他忽然意识到,穆桂英是想从他那里打探一些什么消息,便急忙闭了口。
虽然黄文炳及时收口,但穆桂英还是从其中得到了一些消息,只是她并未确定,便道:“我就算从大人这里套来了话,又该如何呢?桂英身在勾栏坊里,终日不见阳光。四周的人,都是恨不得扒了我的皮,吃了我的肉,即便有什么消息,也是传不出去的!”
黄文炳吮吸得有些累了,便抬起头,口水在嘴角便直流,道:“你说的倒也没错!只是这般花前月下,谈论那些无趣的事情做什么?”
说罢,便分开穆桂英的双腿,要开始奸淫她。
穆桂英的身体几乎和黄文炳完全贴在一起,她能从黄文炳的身上闻到一股浓重的汗臭味。
他一路之上马不停蹄,已是连续好几日没有沐浴,自然裹了一身臭汗。
穆桂英见他身上都如此不堪,更难以想象他的下身该有多么恶心,不由身上的鸡皮疙瘩都起来了。
但是她不敢抗拒,听话地将腿张开,道:“桂英虽然已身为娼妓,但也是担忧自己命运的……”
黄文炳一脱下裤子,穆桂英就闻到了一股恶臭,急忙用手捂住自己的鼻子,不再说话。
黄文炳见她如此,便冷笑一声道:“穆桂英,你什么时候也学会说这种乖巧的话了?瞧你现在的样子,心里分明是厌恶憎恨本官的,却说来像是离不开本官一般!”

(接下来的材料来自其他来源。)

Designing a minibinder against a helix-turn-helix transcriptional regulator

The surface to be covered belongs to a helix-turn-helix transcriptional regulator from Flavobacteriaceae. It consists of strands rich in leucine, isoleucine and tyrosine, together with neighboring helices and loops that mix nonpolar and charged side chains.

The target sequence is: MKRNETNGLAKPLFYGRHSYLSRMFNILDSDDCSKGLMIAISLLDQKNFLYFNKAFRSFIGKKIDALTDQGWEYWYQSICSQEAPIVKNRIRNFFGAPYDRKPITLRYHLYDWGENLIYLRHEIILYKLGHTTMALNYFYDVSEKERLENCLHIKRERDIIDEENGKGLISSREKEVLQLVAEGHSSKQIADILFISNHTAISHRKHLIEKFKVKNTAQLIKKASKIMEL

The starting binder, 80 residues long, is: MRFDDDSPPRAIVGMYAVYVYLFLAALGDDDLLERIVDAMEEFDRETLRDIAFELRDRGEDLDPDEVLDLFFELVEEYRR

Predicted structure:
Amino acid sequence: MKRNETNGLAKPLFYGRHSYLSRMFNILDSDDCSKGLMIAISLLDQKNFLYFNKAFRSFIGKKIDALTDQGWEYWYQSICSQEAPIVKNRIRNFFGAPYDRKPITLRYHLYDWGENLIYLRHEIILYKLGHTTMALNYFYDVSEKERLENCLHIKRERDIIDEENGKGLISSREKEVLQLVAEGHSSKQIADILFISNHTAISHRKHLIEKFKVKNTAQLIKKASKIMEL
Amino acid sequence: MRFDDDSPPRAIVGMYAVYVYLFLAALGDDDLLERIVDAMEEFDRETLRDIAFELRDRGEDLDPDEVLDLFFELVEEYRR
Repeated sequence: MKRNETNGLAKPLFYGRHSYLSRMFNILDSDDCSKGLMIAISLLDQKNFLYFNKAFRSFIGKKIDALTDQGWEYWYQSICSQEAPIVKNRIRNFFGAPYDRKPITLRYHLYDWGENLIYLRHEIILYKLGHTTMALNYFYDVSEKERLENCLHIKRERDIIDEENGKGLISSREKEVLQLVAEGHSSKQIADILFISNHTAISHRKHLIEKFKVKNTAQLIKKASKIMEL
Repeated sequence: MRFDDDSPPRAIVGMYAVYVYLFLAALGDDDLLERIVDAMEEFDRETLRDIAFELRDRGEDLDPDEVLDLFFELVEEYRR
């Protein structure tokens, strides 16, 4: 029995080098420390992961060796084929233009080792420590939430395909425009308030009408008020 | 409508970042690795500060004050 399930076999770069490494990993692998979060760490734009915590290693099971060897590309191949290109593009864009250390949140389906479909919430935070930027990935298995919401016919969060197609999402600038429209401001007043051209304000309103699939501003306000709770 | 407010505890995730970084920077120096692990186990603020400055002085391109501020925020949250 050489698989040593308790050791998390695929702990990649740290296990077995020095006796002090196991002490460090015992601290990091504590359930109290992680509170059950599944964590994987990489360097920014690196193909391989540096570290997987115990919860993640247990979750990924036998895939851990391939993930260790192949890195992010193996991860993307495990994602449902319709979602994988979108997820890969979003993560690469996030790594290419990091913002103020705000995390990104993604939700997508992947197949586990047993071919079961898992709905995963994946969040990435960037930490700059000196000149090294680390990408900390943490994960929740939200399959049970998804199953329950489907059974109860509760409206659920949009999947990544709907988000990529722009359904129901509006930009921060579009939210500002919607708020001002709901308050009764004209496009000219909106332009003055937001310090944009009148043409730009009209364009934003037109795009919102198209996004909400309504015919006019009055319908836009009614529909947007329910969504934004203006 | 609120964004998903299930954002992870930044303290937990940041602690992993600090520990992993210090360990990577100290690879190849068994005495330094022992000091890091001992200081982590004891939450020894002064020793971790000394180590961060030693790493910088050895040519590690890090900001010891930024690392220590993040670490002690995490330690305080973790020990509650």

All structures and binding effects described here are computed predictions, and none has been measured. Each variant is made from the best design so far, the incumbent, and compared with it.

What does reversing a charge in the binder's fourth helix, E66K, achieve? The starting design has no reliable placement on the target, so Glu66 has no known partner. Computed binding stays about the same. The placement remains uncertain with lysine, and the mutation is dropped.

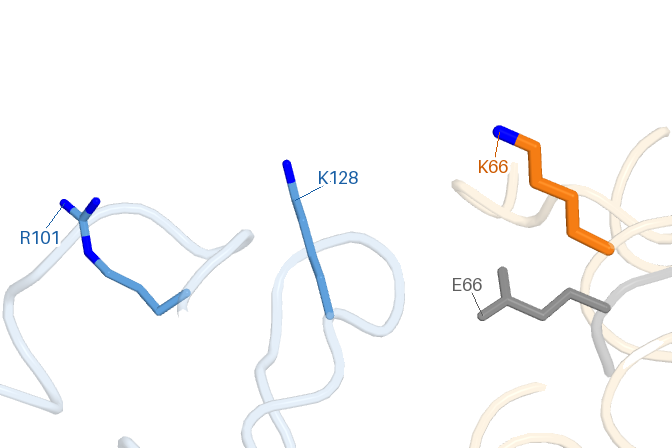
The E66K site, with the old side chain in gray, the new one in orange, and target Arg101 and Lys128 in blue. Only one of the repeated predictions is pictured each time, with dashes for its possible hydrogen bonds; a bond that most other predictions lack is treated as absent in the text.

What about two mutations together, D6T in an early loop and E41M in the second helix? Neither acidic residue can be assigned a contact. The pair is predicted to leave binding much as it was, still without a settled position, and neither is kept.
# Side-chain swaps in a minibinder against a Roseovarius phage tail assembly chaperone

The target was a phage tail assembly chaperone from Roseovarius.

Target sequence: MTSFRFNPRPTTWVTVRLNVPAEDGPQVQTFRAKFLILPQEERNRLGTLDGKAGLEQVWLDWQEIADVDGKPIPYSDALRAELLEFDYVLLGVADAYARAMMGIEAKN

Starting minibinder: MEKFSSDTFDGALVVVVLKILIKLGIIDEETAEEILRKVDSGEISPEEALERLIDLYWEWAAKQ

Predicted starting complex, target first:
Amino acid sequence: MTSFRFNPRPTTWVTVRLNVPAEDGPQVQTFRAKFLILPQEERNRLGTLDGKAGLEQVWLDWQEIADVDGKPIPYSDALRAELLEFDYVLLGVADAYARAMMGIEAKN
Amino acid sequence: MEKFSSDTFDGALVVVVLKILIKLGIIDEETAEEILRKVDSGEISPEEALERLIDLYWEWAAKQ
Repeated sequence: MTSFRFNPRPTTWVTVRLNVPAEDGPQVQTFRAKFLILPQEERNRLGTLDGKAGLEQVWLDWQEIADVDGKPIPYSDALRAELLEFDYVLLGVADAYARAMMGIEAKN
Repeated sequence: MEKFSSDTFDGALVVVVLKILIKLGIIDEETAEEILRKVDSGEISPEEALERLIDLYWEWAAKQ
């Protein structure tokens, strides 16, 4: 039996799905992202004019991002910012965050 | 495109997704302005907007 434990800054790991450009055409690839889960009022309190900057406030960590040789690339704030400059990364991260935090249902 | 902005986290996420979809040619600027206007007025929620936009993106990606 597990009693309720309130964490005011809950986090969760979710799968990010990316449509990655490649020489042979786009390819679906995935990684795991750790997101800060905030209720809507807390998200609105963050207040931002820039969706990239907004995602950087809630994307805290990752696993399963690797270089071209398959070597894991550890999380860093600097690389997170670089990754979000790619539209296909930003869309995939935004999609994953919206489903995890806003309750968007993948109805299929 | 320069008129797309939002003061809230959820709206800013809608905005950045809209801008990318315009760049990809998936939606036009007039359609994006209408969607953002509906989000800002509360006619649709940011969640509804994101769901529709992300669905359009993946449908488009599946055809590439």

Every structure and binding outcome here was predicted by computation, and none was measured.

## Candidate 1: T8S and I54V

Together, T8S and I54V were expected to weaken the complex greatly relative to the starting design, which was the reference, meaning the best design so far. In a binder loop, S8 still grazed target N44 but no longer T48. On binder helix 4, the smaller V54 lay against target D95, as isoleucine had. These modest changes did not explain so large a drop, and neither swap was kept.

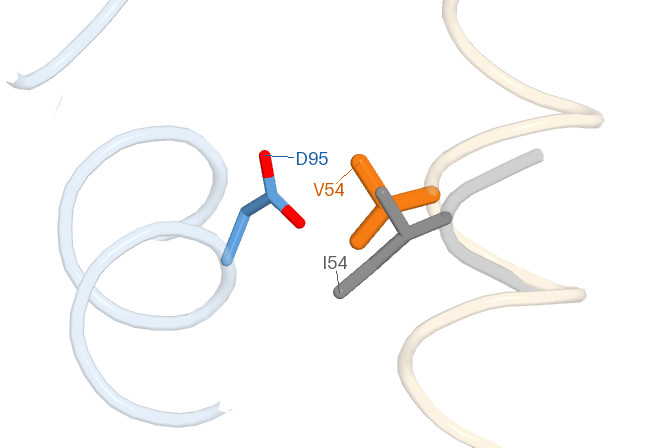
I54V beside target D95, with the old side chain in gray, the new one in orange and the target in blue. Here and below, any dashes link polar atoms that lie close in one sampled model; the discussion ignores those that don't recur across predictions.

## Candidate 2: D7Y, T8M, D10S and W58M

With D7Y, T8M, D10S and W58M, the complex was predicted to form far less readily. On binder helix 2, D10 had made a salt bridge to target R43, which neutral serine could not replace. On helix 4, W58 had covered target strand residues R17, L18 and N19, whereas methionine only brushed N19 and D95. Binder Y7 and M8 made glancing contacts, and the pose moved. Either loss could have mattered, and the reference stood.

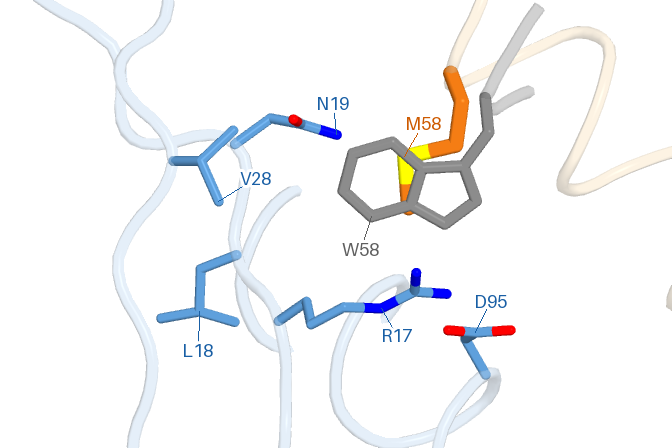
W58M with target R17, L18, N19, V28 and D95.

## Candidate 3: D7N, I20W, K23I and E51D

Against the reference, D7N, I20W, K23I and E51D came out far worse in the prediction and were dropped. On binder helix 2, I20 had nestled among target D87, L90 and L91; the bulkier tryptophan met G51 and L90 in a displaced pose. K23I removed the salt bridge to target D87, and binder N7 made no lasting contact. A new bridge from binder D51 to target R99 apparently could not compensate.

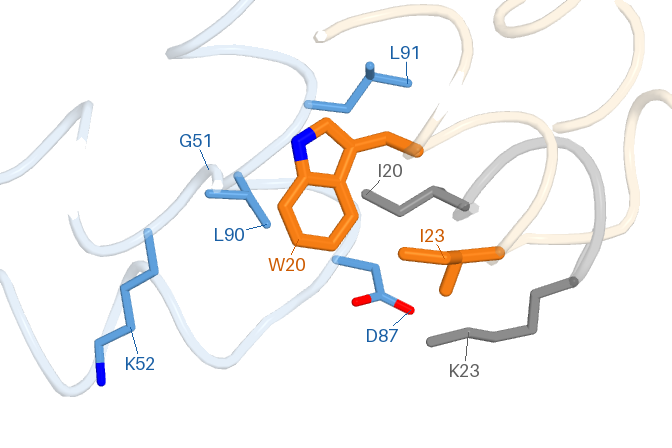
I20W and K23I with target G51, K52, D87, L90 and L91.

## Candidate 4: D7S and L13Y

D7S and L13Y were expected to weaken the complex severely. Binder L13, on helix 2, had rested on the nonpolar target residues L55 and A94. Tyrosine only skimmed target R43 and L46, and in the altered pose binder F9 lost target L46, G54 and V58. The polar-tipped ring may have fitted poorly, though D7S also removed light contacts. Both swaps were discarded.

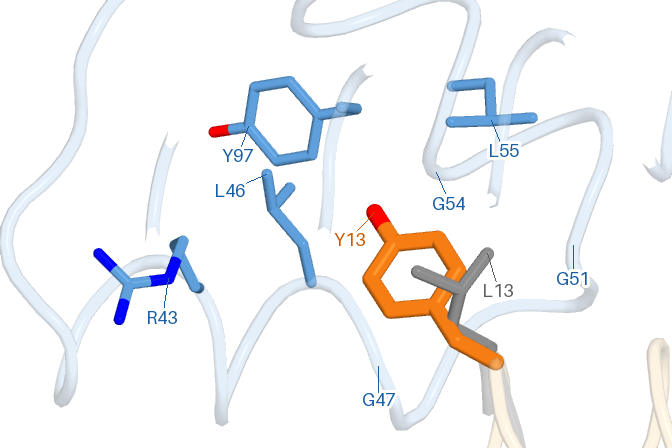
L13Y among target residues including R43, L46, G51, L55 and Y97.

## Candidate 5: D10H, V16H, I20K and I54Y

穆桂英意识到自己的失态,急忙灵机一转,道:“大人说得没错!现在桂英已是娼妓之身,也没有什么喜不喜欢的事了。只是大人的赏钱定然不少,若是大人能时常来光顾,定能助桂英早日偿清了债务!”
黄文炳道:“在勾栏坊里,今日你我算是第一次遇到,你又怎知我的赏钱不少?”
穆桂英道:“大人乃是兵部尚书,却忘了当年桂英也是兵马元帅。这禁军里的那些将校,哪个不是花银子从大人那里买来的官职?想必大人定然收受不少了!”
黄文炳不怒反喜,道:“你我斗了这许多年,果真是你了解我!既然你喜欢本官的银子,那本官给你银子,是不是让你干什么都肯?”
穆桂英不知道他要怎样,便道:“那是自然!”
黄文炳站起身来,将肉棒递到穆桂英面前,道:“本官已是十天没有沐浴了,身上难受地紧。你先替我把这宝贝舔干净了,本官便予你一百两银子!”
此刻穆桂英倒不全是为了银子,反正再过几日,她不是被送往西夏,便是依然逃脱,只是为了不离开汴京,她又不得不顺从了黄文炳的意思。
她张开嘴,把脸凑了过去,要去含住那肉棒。
不料,一股恶臭扑鼻而来,熏得她几乎眼前一暗,本能地把脸别了过去,不停地呕吐起来。
“哈哈哈!穆桂英,瞧瞧你现在的样子,该是又多下贱!”黄文炳大笑起来。
穆桂英强忍住心头的恶心,重新将脸转过来。